- _Instructions to follow_
Search the listing below for the line with "Y113L with target N4 and E5.", then write out that line and every one after it exactly, without the pictures.

Records provided section start

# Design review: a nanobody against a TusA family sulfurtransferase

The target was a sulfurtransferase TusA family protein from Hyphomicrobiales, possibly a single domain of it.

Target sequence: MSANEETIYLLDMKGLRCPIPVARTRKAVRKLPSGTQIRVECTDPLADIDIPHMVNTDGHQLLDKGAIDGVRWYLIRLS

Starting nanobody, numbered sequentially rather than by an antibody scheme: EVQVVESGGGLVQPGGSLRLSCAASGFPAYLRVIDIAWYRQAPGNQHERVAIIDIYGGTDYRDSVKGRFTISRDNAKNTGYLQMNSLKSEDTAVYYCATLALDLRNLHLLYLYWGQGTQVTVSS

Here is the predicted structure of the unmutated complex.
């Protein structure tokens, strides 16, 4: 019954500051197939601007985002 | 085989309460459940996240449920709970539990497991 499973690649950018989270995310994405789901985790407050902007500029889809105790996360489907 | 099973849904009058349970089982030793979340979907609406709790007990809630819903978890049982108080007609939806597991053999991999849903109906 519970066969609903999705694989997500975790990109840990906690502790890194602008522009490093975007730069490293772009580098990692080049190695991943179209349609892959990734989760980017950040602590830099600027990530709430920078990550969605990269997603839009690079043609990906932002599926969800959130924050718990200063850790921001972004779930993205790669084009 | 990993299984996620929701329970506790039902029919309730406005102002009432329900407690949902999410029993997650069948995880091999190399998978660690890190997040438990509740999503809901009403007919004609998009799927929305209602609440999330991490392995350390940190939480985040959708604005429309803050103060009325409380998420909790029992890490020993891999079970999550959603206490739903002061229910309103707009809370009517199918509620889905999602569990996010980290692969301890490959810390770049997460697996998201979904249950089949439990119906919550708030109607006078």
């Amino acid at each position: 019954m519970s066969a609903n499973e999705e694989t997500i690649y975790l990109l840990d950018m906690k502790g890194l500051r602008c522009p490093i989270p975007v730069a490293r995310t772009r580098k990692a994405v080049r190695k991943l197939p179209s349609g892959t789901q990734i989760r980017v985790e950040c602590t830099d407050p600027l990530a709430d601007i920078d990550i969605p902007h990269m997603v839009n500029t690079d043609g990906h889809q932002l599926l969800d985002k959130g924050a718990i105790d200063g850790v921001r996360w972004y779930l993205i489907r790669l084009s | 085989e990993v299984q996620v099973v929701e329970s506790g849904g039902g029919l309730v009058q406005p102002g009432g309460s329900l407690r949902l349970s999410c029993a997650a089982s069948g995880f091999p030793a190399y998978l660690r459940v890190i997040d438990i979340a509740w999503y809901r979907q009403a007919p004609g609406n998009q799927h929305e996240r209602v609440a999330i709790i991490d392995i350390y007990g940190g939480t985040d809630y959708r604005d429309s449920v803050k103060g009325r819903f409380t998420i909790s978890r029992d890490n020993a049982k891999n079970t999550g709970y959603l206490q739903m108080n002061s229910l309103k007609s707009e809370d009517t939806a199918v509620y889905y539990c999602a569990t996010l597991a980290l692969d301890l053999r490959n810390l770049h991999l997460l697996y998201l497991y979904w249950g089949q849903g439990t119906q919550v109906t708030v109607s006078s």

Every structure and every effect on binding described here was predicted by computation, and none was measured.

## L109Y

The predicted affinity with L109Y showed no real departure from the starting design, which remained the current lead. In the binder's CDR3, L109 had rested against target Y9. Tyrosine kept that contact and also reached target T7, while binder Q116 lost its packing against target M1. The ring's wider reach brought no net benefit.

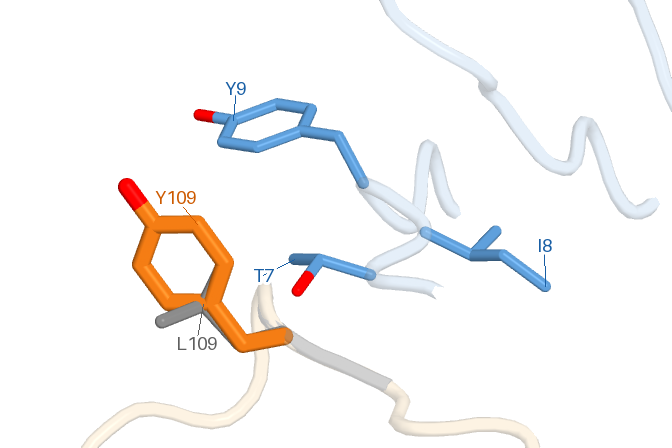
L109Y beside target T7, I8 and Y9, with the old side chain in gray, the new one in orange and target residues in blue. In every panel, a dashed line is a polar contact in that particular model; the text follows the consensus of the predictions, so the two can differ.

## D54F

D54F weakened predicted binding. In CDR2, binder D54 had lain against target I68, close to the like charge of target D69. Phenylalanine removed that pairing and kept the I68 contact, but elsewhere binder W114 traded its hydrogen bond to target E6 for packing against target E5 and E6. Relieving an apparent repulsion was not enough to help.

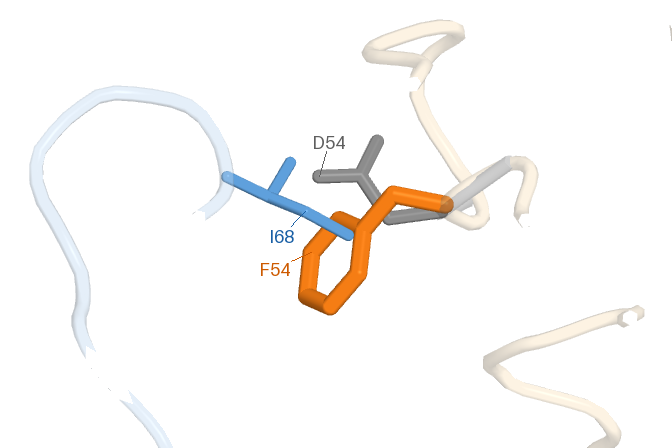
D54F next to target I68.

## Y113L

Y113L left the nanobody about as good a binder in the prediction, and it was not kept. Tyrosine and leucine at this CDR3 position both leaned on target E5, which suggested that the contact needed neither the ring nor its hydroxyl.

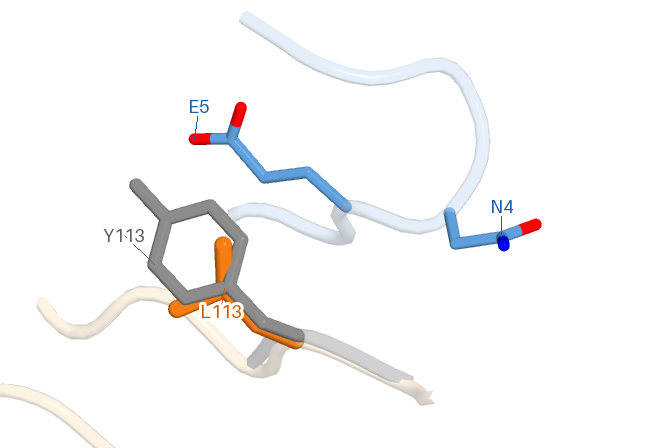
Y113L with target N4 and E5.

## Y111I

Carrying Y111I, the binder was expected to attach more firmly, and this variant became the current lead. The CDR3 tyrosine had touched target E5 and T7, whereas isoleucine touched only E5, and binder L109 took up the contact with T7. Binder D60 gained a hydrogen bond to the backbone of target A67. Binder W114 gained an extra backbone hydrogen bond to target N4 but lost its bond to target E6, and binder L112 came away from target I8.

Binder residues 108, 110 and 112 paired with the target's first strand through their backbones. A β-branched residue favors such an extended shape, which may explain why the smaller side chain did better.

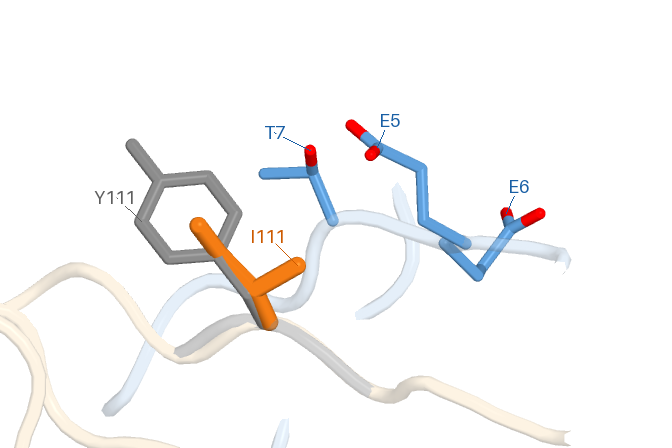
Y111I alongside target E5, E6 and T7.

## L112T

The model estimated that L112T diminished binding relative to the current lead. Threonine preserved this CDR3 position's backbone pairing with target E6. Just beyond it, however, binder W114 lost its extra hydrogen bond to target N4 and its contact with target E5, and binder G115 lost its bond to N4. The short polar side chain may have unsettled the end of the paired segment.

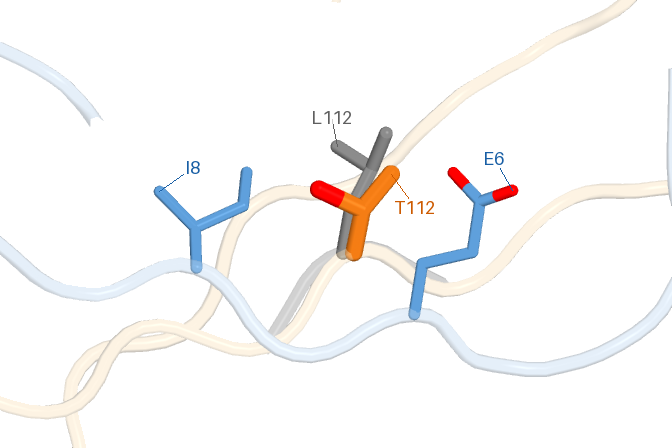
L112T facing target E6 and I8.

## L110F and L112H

Records provided section end

- _Solution for this task_
Y113L with target N4 and E5.

## Y111I

Carrying Y111I, the binder was expected to attach more firmly, and this variant became the current lead. The CDR3 tyrosine had touched target E5 and T7, whereas isoleucine touched only E5, and binder L109 took up the contact with T7. Binder D60 gained a hydrogen bond to the backbone of target A67. Binder W114 gained an extra backbone hydrogen bond to target N4 but lost its bond to target E6, and binder L112 came away from target I8.

Binder residues 108, 110 and 112 paired with the target's first strand through their backbones. A β-branched residue favors such an extended shape, which may explain why the smaller side chain did better.

Y111I alongside target E5, E6 and T7.

## L112T

The model estimated that L112T diminished binding relative to the current lead. Threonine preserved this CDR3 position's backbone pairing with target E6. Just beyond it, however, binder W114 lost its extra hydrogen bond to target N4 and its contact with target E5, and binder G115 lost its bond to N4. The short polar side chain may have unsettled the end of the paired segment.

L112T facing target E6 and I8.

## L110F and L112H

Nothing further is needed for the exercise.